> [WHAT THIS TASK INVOLVES]:
Look below for the line that has "N40D next to target R166 and V167.". Set down the lines from there through the line that has "L12F and K16A, made", exactly as written.
──────── ENTRIES PROVIDED ────────
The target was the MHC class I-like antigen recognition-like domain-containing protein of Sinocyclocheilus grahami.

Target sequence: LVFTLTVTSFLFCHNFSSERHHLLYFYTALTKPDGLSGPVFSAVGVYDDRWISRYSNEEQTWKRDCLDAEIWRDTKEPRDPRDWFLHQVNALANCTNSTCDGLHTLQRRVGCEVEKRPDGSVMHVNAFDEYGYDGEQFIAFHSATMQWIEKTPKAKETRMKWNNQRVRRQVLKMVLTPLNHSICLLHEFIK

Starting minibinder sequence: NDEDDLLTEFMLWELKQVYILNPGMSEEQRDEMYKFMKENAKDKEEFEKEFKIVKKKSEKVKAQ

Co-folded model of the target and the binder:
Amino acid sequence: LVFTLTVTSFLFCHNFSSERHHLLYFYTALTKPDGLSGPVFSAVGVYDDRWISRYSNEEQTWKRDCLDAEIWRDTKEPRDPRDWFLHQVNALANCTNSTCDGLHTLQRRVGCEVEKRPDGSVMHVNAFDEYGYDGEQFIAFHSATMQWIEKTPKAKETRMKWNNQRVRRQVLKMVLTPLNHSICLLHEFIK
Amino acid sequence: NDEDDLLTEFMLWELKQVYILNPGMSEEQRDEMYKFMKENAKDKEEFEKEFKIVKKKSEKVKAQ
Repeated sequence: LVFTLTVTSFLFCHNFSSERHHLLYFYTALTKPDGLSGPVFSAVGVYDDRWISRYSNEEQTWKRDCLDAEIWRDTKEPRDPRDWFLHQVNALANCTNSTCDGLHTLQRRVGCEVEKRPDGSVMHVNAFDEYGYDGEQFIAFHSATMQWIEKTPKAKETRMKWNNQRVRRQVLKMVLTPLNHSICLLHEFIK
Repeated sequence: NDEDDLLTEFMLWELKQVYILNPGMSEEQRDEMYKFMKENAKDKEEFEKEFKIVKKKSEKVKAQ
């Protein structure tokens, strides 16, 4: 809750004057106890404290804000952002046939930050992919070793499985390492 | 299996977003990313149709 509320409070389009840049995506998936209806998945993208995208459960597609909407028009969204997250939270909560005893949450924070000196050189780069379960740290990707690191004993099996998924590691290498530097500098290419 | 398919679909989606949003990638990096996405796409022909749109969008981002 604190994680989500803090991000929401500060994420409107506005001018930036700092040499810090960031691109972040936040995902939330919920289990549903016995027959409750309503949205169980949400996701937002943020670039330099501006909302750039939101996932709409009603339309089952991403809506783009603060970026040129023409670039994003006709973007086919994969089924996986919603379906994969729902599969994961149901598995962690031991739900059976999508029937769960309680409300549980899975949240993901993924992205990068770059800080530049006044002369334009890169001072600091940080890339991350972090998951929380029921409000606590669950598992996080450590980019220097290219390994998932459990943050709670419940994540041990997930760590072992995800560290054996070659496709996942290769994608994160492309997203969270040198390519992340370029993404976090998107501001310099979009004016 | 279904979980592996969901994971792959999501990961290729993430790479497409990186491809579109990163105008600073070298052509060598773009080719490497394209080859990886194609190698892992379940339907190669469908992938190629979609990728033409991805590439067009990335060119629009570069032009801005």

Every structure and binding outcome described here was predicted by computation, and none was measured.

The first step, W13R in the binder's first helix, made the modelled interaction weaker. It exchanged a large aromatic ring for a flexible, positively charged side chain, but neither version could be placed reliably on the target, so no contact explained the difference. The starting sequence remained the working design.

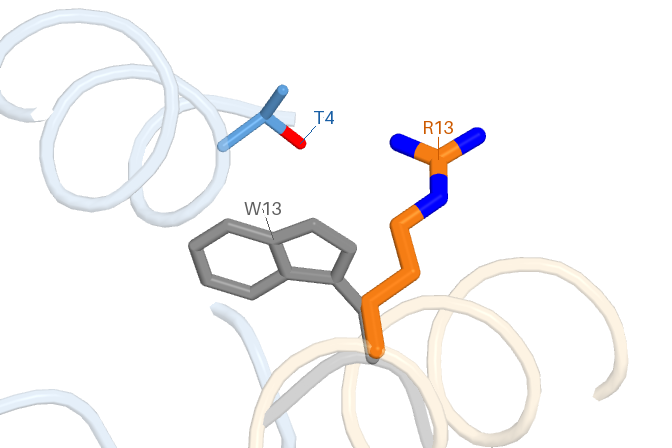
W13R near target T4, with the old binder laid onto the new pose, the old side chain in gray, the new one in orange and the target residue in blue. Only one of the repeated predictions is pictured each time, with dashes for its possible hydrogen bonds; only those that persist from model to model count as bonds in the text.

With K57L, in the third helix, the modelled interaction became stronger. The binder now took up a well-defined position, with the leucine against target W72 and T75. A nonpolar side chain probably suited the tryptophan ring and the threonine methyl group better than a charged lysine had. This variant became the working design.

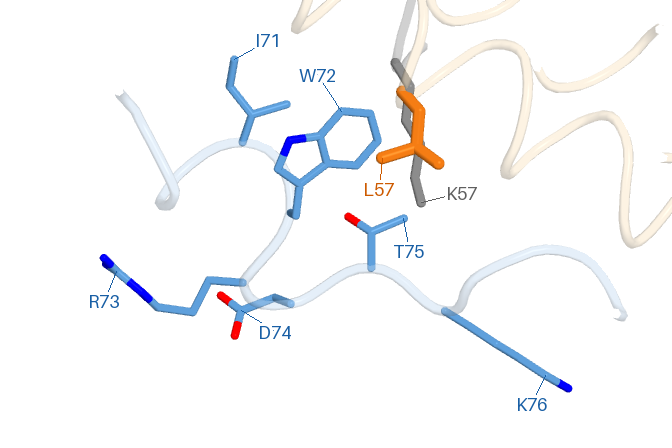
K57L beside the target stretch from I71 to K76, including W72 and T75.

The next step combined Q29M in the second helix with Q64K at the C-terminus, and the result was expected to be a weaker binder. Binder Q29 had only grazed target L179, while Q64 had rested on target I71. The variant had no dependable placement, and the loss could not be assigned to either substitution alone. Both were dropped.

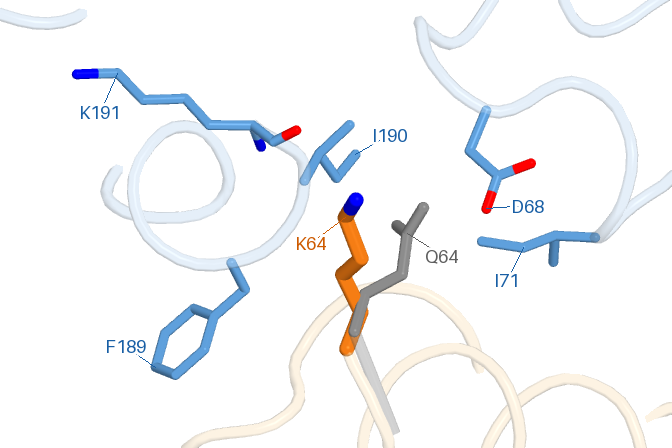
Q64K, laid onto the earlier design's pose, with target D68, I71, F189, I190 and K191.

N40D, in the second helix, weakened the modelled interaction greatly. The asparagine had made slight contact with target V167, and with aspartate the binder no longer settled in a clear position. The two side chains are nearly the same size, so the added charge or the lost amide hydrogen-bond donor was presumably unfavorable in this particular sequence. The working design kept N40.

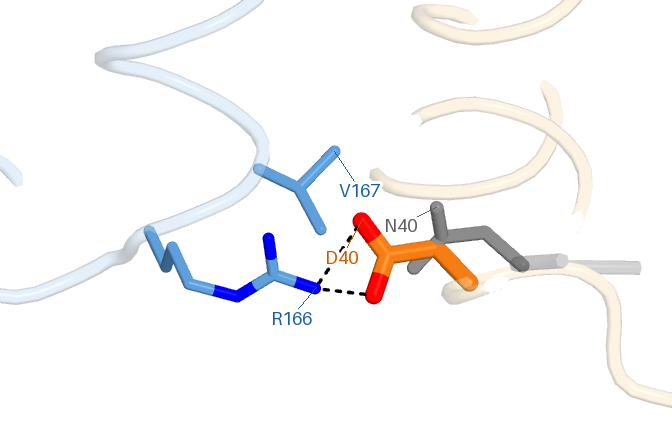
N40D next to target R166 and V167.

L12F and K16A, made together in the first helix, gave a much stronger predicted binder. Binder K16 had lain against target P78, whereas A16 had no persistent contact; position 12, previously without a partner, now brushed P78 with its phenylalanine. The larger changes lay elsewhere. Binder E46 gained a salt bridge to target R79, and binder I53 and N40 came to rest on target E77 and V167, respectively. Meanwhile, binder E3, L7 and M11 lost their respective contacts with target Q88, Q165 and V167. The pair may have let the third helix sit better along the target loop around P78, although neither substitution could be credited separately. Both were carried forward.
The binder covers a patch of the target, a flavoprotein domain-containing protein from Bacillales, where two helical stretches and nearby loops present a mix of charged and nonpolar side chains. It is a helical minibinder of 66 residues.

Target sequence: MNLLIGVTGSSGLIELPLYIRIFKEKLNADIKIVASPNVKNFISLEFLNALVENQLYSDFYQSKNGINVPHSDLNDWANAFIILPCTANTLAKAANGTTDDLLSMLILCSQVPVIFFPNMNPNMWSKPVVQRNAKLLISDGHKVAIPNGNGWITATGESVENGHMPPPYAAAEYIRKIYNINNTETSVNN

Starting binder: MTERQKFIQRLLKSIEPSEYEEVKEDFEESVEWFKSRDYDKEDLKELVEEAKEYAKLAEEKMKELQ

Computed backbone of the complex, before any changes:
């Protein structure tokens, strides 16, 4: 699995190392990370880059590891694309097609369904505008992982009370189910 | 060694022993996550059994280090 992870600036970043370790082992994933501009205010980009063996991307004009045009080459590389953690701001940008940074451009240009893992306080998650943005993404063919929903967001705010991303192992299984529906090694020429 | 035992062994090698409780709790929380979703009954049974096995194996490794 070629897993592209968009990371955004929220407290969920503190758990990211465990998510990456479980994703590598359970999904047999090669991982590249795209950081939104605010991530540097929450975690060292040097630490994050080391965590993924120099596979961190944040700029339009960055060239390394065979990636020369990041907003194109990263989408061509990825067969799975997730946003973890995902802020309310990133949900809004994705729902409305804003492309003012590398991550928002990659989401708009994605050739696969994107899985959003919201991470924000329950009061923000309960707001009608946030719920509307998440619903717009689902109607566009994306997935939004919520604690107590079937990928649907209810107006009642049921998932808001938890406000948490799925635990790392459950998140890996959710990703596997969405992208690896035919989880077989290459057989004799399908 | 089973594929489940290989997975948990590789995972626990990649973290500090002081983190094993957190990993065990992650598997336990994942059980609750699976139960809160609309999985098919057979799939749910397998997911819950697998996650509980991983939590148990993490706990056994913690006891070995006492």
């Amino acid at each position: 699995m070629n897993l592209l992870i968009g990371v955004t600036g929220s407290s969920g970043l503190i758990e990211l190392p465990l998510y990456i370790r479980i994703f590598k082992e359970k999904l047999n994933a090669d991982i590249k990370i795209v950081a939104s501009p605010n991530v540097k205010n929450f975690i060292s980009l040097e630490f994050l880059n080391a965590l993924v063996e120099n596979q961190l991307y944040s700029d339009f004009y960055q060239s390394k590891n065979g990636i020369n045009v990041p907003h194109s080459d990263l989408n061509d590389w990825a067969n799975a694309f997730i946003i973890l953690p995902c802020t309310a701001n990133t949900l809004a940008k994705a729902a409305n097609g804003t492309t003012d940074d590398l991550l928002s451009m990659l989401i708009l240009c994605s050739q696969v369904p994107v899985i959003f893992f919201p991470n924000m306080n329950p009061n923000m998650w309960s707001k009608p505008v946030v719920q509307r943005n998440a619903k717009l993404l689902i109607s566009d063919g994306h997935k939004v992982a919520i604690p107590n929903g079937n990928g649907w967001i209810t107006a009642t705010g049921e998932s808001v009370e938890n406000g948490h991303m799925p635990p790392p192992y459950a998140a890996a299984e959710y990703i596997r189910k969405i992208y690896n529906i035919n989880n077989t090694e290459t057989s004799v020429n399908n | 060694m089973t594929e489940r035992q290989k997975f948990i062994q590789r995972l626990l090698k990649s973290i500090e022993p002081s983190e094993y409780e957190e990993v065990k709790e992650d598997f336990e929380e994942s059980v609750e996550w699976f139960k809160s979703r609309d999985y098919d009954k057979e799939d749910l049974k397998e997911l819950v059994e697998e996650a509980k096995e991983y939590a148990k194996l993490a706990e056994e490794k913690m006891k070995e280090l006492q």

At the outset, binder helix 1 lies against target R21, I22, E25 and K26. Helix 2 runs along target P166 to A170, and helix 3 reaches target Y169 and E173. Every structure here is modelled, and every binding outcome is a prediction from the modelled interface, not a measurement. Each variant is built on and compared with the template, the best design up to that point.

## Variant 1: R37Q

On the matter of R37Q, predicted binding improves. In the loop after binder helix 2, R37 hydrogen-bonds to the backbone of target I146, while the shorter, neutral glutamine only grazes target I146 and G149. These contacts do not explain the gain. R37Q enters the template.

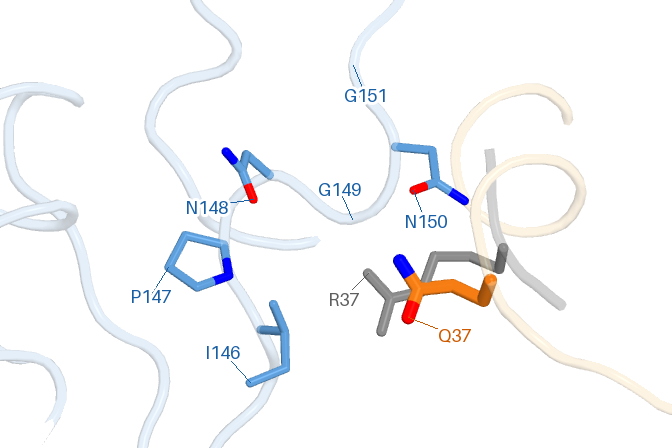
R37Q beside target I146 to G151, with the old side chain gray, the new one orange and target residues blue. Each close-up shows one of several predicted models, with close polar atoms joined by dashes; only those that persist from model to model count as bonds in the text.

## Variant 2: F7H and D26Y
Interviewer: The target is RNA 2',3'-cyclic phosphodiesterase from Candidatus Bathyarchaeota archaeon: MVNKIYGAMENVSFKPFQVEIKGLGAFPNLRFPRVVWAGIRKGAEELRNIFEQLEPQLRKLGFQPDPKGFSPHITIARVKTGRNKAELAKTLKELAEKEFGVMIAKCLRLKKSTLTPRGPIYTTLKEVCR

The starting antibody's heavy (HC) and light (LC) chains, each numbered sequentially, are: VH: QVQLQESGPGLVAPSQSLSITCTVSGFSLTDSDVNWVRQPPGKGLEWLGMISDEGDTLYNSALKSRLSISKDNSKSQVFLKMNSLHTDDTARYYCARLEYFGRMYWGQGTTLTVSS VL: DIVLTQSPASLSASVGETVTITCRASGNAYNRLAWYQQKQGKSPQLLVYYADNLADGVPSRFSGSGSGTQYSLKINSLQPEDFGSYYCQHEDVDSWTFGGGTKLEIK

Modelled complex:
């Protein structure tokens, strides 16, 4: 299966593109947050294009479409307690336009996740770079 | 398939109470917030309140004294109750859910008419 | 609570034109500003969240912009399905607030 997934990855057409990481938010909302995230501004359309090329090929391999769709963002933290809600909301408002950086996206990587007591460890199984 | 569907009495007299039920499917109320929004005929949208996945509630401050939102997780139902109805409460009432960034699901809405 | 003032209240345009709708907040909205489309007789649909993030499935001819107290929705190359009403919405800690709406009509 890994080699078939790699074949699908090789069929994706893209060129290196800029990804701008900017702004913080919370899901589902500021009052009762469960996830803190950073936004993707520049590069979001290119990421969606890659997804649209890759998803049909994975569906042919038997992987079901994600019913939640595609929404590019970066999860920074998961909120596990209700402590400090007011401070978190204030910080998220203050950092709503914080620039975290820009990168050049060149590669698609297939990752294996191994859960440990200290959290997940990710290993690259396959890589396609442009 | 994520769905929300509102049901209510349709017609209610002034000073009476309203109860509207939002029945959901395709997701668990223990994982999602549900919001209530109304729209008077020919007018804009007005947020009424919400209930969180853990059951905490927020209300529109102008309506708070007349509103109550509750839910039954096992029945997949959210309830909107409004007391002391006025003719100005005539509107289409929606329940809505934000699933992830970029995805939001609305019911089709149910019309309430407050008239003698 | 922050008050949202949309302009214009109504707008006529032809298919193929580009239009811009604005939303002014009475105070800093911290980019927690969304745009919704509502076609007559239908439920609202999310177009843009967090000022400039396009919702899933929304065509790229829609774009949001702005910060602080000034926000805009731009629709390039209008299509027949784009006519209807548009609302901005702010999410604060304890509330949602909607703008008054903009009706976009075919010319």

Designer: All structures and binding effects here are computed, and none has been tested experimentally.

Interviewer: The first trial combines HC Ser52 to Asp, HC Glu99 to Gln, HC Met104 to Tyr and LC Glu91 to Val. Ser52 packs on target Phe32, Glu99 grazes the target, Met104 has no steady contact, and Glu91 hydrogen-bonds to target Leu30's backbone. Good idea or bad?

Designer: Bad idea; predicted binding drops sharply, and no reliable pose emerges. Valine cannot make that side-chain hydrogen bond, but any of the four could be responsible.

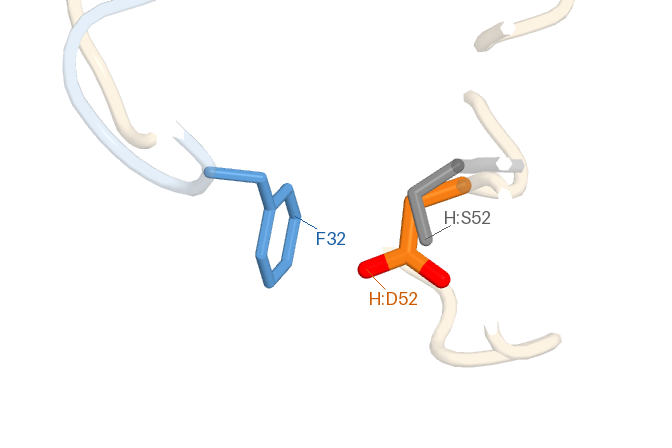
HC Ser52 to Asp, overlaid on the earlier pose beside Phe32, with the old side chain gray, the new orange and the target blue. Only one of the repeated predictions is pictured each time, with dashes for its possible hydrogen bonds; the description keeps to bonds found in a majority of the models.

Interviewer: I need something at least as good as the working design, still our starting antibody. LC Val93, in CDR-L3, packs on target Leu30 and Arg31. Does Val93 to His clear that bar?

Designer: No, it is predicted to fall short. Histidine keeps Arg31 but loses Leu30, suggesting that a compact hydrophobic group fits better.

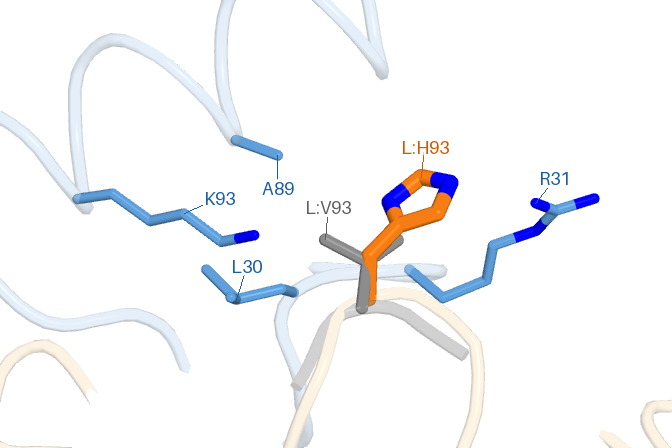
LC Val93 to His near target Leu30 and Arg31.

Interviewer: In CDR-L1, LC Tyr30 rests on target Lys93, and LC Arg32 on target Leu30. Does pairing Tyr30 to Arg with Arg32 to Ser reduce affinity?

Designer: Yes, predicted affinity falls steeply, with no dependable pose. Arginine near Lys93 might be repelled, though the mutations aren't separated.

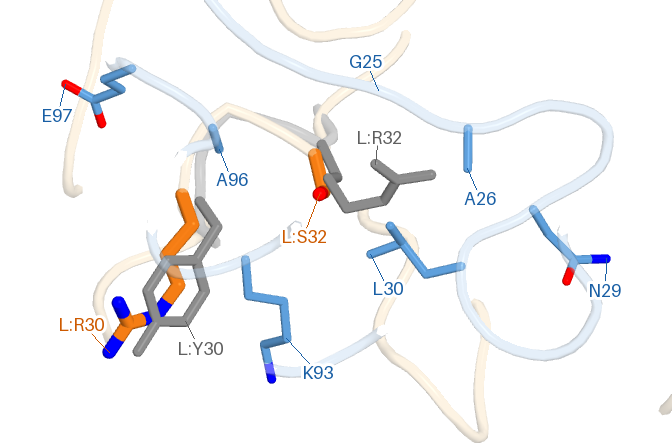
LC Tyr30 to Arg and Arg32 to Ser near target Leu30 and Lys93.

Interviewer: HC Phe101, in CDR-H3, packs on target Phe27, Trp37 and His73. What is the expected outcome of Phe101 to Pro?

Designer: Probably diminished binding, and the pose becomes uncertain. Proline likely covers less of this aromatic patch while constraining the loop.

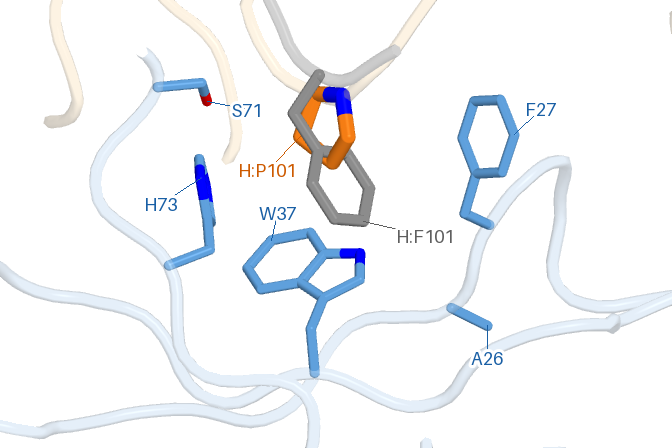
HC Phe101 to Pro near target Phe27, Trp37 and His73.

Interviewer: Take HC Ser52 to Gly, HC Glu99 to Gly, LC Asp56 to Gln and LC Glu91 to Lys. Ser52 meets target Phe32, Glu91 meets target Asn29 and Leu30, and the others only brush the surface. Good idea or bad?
────────
> [FINISHED TASK]:
N40D next to target R166 and V167.

L12F and K16A, made together in the first helix, gave a much stronger predicted binder. Binder K16 had lain against target P78, whereas A16 had no persistent contact; position 12, previously without a partner, now brushed P78 with its phenylalanine. The larger changes lay elsewhere. Binder E46 gained a salt bridge to target R79, and binder I53 and N40 came to rest on target E77 and V167, respectively. Meanwhile, binder E3, L7 and M11 lost their respective contacts with target Q88, Q165 and V167. The pair may have let the third helix sit better along the target loop around P78, although neither substitution could be credited separately. Both were carried forward.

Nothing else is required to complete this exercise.